Sunan Kalijaga Tokoh Di Empat Zaman
Sunan Kalijaga hidup dalam empat dekade pemerintahan yakni masa :
1. Majapahit (sebelum 1478),
2. Kesultanan Demak (1481 – 1546),
3. Kesultanan Pajang (1546-1568), dan
4. Awal Pemerintahan Mataram (1580-an).
Di antara anggota Dewan Wali, Sunan Kalijaga merupakan wali yang paling populer di mata orang Jawa. Ketenaran wali ini adalah karena ia seorang ulama yang cerdas. Ia juga seorang politikus yang “mengasuh” para raja beberapa kerajaan Islam. Selain itu Sunan Kalijaga jiga dikenal sebagai budayawan yang santun dan seniman wayang yang hebat.
Nama kecilnya adalah Raden Sahid, diperkirakan lahir 1430-an, dihitung dari tahun pernikahan Kalijaga dengan putri Sunan Ampel. Ketika itu Sunan Kalijaga diperkirakan berusia 20-an. Sunan Ampel yang diyakini lahir 1401 menikahkan putrinya dengan Sunan Kalijaga, berusia 50-an. Raden Sahid adalah putera Tumenggung Wilwatikta, Adipati Tuban (mertua Sunan Ampel) adalah keturunan Ranggalawe yang sudah menjadi muslim dan berganti nama Raden Sahur. Bila perkiraan itu benar, maka saat jatuhnya kerajaan Majapahit dan berdirinya Negara Islam Demak, usia Sunan Kalijaga sekitar 48 tahun.
Bila para wali lain seperti Sunan Giri, Sunan Bonang, Sunan Drajat mendapat pendidikan dan pengkaderan Islam sejak kecil oleh Sunan Ampel. Maka Sunan Kalijaga tergolong berbeda karena masa mudanya tergolong “anak kolong” anak pejabat yang “brandal”. Konon Raden Sahid ini suka mencuri dan merampok meskipun hasilnya suka dibagikan kepada rakyat jelata, solidaritas yang tinggi sehingga ia tak segan-segan masuk dan bergaul ke dalam lingkungan rakyat jelata. Raden Sahid adalah seorang yang sangat sakti. Karena saktinya beliau mendapat julukan Berandal Lokajaya.
Raden Sahid selanjutnya menjadi kaderan Sunan Bonang, konon pernah menjadi da’i di desa Kalijaga di wilayah Cirebon sehingga dikenal dengan Sunan Kalijaga. Menurut catatan Husein Jayadiningrat, Kalijaga berdakwah hingga ke Palembang, Sumatera Selatan. Kalijaga tiba di kawasan Cirebon setelah berdakwah dari Palembang.

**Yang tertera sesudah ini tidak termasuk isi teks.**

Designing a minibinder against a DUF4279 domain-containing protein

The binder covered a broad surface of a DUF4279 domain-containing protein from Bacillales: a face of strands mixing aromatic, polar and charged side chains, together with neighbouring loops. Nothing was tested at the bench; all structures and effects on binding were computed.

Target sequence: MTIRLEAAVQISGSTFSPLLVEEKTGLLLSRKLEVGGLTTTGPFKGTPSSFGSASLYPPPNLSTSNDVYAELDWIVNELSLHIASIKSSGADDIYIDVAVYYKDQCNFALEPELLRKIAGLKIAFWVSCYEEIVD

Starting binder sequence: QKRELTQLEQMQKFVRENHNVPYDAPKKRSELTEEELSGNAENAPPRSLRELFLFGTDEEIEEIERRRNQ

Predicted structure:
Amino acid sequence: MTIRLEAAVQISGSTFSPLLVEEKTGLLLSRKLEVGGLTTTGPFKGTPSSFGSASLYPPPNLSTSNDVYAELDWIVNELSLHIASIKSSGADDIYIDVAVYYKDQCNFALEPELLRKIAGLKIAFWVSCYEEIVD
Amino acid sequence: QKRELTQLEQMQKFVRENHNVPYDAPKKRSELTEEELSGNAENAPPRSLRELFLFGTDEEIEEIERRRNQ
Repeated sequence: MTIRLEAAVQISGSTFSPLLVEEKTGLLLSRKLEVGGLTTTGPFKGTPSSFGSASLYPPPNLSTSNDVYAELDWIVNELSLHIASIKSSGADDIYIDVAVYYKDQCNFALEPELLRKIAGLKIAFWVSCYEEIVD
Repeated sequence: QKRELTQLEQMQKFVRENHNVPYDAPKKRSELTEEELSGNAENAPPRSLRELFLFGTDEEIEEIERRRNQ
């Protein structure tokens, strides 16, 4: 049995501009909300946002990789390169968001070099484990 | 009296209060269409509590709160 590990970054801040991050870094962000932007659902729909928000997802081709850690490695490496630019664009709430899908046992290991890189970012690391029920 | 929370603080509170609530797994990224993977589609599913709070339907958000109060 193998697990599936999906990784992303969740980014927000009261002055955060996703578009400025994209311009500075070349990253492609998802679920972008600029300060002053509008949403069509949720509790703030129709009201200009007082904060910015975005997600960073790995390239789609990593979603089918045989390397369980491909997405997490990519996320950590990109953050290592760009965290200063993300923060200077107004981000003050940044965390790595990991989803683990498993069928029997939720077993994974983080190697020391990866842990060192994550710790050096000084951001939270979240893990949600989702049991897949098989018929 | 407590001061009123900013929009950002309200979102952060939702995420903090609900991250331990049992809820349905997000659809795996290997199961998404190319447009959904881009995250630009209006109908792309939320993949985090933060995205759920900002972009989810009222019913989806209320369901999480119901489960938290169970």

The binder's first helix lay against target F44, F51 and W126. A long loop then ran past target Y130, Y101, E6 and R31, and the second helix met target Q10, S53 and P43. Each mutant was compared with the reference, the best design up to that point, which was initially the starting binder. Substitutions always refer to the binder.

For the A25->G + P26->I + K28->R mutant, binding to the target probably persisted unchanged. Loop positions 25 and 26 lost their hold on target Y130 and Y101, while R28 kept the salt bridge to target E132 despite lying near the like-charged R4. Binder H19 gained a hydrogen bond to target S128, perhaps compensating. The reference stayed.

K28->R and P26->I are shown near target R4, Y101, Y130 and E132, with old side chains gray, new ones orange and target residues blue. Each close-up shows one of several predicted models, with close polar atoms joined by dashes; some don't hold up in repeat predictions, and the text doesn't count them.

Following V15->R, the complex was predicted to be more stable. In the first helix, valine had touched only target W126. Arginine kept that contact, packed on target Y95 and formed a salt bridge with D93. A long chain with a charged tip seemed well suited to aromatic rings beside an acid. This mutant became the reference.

Dalam Babad Cirebon dikisahkan Sunan Kalijaga menetap beberapa tahun di Cirebon, persisnya di Desa Kalijaga, sekitar 2,5 kilometer arah selatan kota. Pada awal kedatangannya, Kalijaga menyamar dan bekerja sebagai pembersih Masjid Kraton Kasepuhan. Disinilah Sunan Kalijaga bertemu dengan Sunan Gunung Jati.
Setelah beberapa tahun menetap di Cirebon, Kalijaga kembali ke Demak di wilayah Kadilangu dan melanjutkan misi dakwahnya di daerah pesisir Demak hingga daerah-daerah pedalaman. Peran dakwah Sunan Kalijaga bersama-sama Raden Fatah adalah menjadikan Demak sebagai wilayah kondusif sebagai basis Negara Islam. Selanjutnya Sunan Kalijaga dikenal dengan guru spiritul rakyat Jawa.